[Data excerpts]
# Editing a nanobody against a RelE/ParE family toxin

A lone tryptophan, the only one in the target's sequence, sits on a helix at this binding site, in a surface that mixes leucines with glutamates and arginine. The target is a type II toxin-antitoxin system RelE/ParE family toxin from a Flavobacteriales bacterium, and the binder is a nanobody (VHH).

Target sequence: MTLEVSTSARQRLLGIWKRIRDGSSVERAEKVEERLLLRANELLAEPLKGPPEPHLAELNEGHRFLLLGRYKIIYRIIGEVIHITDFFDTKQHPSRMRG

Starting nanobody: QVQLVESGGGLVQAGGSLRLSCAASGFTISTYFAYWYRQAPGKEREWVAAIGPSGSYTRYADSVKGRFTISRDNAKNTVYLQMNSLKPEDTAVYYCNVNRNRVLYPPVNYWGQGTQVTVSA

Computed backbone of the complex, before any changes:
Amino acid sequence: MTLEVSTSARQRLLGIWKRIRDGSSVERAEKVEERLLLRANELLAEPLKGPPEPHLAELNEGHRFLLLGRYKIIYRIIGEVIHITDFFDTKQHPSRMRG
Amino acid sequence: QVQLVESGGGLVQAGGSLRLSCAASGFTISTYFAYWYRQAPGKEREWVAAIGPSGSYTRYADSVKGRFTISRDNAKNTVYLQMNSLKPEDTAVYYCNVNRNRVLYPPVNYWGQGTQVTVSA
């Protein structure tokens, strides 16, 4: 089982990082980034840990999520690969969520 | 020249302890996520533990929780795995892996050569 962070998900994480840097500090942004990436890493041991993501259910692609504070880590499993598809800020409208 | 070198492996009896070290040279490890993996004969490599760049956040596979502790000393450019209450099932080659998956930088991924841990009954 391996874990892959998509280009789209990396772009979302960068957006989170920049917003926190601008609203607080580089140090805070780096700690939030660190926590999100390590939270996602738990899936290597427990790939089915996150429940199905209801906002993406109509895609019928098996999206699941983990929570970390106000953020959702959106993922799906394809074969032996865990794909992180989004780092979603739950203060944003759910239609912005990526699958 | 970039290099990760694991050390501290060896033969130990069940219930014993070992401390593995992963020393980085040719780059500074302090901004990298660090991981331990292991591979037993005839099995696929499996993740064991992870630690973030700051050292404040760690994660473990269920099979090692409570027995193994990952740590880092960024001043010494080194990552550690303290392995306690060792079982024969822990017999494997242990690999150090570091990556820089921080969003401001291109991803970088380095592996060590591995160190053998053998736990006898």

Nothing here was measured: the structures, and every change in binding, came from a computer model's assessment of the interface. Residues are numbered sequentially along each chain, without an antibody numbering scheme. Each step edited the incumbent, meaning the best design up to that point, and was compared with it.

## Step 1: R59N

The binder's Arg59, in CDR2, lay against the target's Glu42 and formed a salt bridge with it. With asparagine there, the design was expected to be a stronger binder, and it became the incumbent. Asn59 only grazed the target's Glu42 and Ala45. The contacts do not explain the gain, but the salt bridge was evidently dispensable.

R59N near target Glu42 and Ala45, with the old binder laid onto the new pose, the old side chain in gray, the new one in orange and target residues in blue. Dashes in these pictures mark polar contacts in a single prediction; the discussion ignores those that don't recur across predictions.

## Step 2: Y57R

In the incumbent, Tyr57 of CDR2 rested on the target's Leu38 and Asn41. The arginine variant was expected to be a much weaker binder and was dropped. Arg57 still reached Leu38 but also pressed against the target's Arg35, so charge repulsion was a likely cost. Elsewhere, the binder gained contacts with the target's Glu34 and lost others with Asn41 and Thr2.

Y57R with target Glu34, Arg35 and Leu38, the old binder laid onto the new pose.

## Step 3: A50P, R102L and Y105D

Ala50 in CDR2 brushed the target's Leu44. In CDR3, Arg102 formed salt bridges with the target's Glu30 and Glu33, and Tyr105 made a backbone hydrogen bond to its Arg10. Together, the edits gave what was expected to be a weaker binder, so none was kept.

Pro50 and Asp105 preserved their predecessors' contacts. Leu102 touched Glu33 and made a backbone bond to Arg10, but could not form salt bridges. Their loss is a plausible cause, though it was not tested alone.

▶ WHAT THE TASK REQUIRES
From the data above, output exactly the lines between the one containing "In the incumbent, Tyr57" and the one containing "## Step 3: A50P, R102L and Y105D", counting both of them.

▶ ANSWER SPACE
In the incumbent, Tyr57 of CDR2 rested on the target's Leu38 and Asn41. The arginine variant was expected to be a much weaker binder and was dropped. Arg57 still reached Leu38 but also pressed against the target's Arg35, so charge repulsion was a likely cost. Elsewhere, the binder gained contacts with the target's Glu34 and lost others with Asn41 and Thr2.

Y57R with target Glu34, Arg35 and Leu38, the old binder laid onto the new pose.

## Step 3: A50P, R102L and Y105D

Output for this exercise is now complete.